Why use a connectivity-based approach to study stroke and recovery of function?

Abstract

The brain is organized into a set of widely distributed networks. Therefore, although structural damage from stroke is focal, remote dysfunction can occur in regions connected to the area of lesion. Historically, neuroscience has focused on local processing due in part to the absence of tools to study the function of distributed networks. In this article we discuss how a more comprehensive understanding of the effects of stroke can be attained using resting state functional connectivity BOLD magnetic resonance imaging (resting state fcMRI). Resting state fcMRI has a number of advantages over task-evoked fMRI for studying brain network reorganization in response to stroke, including the ability to image subjects with a broad range of impairments and the ability to study multiple networks simultaneously. We describe our rationale for using resting state connectivity as a tool for investigating the neural substrates of stroke recovery in a heterogeneous population of stroke patients and discuss the main questions we hope to answer, in particular whether resting state fcMRI measures in the acute phase of stroke can predict subsequent recovery. Early results suggest that disruption of inter-hemispheric connectivity in the somatomotor network and the dorsal attention network is more strongly associated with behavioral impairment in those domains than is intra-hemispheric connectivity within either the lesioned or unaffected hemisphere. We also observe in the somatomotor network an interesting interaction between corticospinal tract damage and decreased inter-hemispheric connectivity that suggests that both processes combine to contribute to neuromotor impairment after stroke. A connectivity-based approach will provide greater insight into network reorganization in the acute and chronic phases after stroke and will contribute to improving prognostic ability and the development of therapeutic interventions.

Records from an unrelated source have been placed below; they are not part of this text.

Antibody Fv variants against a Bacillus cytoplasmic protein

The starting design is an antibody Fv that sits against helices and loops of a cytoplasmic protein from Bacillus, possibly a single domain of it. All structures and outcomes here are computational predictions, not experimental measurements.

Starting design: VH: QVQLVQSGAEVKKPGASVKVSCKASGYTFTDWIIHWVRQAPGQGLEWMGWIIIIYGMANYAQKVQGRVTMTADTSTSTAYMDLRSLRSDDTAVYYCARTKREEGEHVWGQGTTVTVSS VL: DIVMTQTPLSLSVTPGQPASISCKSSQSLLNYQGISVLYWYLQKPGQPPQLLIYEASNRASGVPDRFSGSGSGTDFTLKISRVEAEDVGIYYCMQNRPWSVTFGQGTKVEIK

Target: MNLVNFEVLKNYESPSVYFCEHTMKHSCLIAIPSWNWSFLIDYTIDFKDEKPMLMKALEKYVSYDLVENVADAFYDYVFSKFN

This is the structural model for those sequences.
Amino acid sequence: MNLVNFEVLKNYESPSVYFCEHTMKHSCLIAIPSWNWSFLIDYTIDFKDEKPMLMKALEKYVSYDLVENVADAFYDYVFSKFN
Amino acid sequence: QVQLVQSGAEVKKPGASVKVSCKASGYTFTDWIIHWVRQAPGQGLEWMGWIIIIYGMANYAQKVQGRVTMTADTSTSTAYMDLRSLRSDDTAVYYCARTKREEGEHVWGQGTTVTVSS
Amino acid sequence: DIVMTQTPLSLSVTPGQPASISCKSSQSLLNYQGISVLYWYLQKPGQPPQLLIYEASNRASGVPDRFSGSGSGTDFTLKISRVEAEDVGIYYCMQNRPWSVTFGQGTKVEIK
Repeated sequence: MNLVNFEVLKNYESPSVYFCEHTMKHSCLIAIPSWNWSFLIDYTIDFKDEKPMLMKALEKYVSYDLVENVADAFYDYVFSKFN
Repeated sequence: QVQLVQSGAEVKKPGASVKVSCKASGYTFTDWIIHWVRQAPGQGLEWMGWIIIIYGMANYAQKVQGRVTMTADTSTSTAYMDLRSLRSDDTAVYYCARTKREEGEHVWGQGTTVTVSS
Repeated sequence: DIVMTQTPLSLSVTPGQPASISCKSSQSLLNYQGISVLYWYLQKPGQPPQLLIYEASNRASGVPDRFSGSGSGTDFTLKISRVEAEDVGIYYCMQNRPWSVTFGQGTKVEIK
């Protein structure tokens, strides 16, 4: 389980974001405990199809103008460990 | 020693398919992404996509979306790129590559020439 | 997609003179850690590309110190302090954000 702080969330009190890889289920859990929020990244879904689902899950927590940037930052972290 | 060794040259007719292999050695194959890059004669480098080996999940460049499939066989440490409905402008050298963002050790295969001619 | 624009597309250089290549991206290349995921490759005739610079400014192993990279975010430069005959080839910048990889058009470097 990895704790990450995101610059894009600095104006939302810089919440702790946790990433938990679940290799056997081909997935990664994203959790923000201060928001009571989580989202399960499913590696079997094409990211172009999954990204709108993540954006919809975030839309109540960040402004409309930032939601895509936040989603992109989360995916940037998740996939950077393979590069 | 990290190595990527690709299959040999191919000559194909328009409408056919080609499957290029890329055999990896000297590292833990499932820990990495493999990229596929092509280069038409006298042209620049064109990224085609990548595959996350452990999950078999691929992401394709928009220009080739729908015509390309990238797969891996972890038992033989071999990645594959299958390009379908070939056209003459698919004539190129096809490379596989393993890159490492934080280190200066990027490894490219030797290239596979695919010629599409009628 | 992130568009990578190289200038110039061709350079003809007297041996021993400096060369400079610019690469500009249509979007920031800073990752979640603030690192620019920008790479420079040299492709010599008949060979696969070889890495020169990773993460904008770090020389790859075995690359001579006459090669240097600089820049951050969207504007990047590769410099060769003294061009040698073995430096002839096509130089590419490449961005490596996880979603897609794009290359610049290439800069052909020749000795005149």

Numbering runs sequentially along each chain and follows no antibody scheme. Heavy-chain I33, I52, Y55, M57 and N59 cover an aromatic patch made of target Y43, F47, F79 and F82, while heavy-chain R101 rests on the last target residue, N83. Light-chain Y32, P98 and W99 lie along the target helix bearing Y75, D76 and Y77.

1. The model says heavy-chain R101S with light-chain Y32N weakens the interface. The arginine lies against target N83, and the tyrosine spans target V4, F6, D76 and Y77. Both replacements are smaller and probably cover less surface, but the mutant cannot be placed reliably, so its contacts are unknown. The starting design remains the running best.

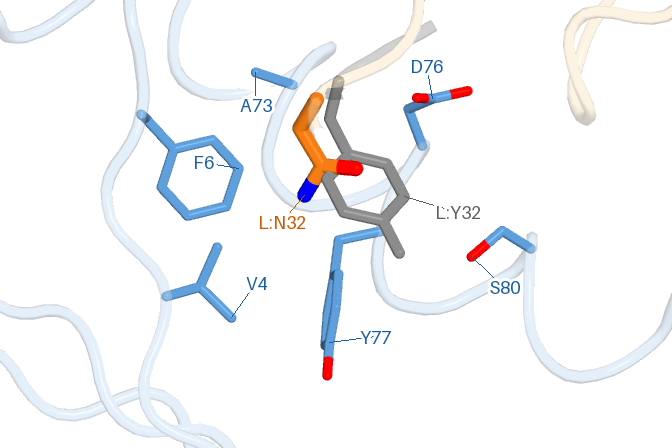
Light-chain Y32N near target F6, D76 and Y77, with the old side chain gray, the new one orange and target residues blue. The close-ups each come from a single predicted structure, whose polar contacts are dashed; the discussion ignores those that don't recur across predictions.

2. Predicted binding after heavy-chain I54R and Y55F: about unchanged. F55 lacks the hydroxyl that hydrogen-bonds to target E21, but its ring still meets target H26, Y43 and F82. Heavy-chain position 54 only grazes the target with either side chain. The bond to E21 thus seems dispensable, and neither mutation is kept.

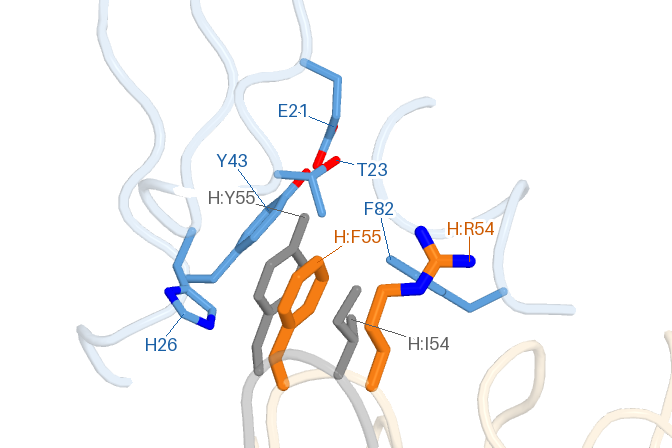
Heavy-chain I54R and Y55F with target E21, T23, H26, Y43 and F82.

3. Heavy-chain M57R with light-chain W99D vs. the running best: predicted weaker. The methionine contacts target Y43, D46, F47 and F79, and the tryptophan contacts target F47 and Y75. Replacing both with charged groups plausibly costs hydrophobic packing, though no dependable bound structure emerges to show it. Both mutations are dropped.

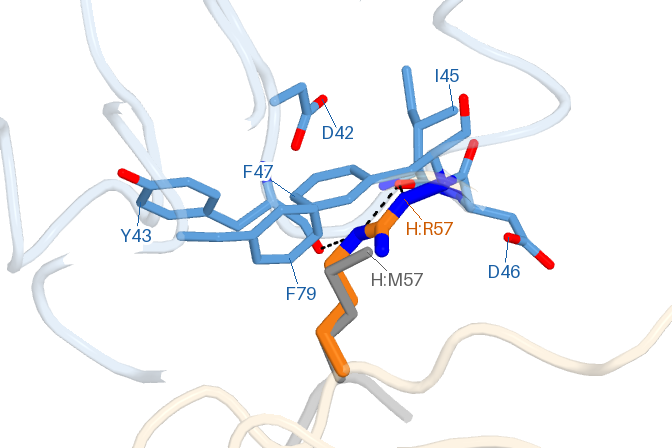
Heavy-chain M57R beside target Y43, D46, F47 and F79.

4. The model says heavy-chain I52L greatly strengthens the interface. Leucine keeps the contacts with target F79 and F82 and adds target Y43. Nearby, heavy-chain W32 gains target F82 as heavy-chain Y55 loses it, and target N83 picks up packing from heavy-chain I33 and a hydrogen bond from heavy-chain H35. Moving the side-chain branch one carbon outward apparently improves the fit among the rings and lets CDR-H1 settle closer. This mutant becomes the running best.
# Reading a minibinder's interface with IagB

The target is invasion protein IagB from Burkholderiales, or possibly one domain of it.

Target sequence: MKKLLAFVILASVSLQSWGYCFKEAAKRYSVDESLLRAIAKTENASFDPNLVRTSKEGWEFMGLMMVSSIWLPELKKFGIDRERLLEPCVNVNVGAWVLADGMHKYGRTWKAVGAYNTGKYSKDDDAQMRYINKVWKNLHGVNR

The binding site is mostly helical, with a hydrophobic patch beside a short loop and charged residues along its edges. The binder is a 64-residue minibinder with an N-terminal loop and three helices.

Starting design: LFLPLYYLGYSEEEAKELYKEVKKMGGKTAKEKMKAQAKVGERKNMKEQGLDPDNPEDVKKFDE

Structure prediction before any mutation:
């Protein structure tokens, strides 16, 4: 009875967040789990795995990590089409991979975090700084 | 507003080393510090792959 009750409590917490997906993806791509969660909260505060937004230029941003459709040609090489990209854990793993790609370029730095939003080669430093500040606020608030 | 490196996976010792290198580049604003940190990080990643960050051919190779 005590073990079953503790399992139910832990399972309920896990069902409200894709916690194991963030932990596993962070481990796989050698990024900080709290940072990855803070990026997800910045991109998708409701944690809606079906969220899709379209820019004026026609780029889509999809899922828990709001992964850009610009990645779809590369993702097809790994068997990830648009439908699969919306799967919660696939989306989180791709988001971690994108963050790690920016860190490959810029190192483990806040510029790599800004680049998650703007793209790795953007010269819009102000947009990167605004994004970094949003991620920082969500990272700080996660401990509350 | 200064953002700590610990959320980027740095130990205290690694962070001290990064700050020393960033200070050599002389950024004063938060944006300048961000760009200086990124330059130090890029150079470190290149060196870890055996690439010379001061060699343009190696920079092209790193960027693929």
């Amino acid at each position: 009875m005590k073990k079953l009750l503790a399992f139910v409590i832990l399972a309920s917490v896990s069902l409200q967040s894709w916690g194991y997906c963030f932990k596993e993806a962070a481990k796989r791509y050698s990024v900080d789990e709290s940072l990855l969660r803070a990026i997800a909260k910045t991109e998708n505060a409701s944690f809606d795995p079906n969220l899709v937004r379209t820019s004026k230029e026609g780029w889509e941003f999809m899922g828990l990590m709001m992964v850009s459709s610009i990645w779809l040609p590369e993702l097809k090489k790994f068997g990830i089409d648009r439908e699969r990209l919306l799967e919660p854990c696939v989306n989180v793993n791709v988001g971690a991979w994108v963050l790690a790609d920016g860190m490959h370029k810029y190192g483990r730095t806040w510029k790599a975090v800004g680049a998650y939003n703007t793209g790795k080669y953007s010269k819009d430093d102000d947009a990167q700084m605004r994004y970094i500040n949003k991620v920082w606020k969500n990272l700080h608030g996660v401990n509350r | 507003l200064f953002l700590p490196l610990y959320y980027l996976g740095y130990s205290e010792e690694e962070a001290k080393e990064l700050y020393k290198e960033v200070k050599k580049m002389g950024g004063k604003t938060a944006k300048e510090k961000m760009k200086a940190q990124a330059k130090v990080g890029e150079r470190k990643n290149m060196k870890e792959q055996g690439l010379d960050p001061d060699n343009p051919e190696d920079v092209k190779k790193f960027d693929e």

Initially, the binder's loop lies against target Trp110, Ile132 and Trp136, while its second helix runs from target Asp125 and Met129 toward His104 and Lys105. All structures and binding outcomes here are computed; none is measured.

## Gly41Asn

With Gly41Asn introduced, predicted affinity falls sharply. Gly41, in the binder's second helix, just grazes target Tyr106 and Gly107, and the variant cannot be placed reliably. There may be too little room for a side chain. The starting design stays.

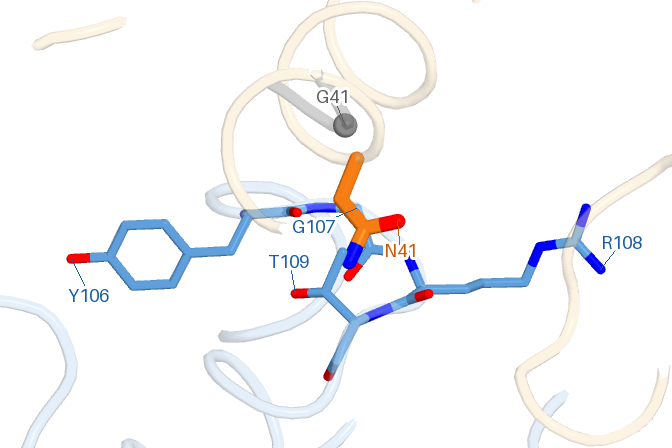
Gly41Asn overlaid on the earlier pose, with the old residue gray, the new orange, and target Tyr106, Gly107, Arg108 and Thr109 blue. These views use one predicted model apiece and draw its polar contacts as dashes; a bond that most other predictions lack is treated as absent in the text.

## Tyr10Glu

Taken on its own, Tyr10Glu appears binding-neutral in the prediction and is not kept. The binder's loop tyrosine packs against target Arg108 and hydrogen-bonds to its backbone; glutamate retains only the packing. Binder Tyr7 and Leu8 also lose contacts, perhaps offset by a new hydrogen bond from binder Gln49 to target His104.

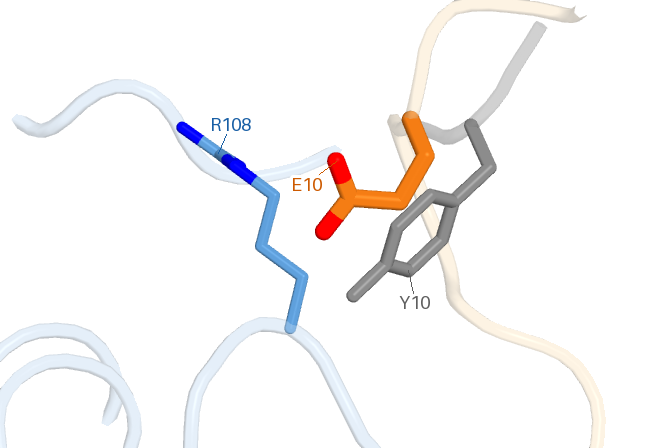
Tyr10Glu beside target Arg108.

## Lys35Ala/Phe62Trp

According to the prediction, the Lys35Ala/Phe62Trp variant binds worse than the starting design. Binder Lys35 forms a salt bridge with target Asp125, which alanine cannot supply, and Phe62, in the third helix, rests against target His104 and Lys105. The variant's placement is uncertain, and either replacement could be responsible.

Copyright © 2012 Elsevier Inc. All rights reserved.

Figures

Fig. 1

Correlation of motor function with large scale patterns of resting state functional connectivity in the somatomotor network. In a study of 23 subacute stroke patients, grip strength (in kg) was significantly correlated with inter-hemispheric connectivity (left panel) but not with intra-hemispheric connectivity either within the lesioned hemisphere (middle panel) or the unaffected hemisphere (right panel). Inter-hemispheric connectivity represents the average of the connectivity scores between homologous regions in the left and right hemispheres (e.g. average of the Fisher z score for the temporal correlation between left and right hemisphere ROIs in the network). Ipsilesional intra-hemispheric rsFC represents the average of the connectivity scores between each ROI in the damaged hemisphere and all other ROIs in the same network within the damaged hemisphere. Contralesional intra-hemispheric FC is the same as the ipsilesional score but all ROI pairs are in the unaffected hemisphere. rsFC: resting state functional connectivity.

Fig. 2

A model for how interactions between structural damage and network dysfunction contribute to behavioral impairment. A template of the corticospinal tract (CST) was developed based on diffusion tensor imaging in 12 healthy controls (colored in pink in top panel). Each stroke patient's lesion was segmented out (colored in green in top panel) and overlaid on the CST template to obtain the % CST damage. Structural damage to the CST had a direct effect on behavior (arrow A to right panel), as illustrated by the scatter plot (top panel) demonstrating that as % CST damage increased grip strength decreased. In addition, CST damage affected inter-hemispheric resting connectivity (arrow B to bottom panel). As % CST damage increased, inter-hemispheric functional connectivity decreased as shown in the scatter plot and functional connectivity maps from 4 subjects with increasing amounts of CST damage (note the decreased connectivity with the hemisphere contralateral to the hemisphere that was seeded (*) for the analysis). Effects of structural damage and altered connectivity (arrows A and C respectively) converge to impact motor behavior (right panel). In this three dimensional representation, black circles in the foreground have severe CST damage; white circles in the midground have moderate CST damage; red circles in the background have little or no CST damage. When CST damage is severe, grip performance is not correlated with functional connectivity. However, when CST damage is moderate or mild, then grip performance improves with higher inter-hemispheric connectivity (white and red circles). FC: inter-hemispheric resting state functional connectivity in somatomotor network.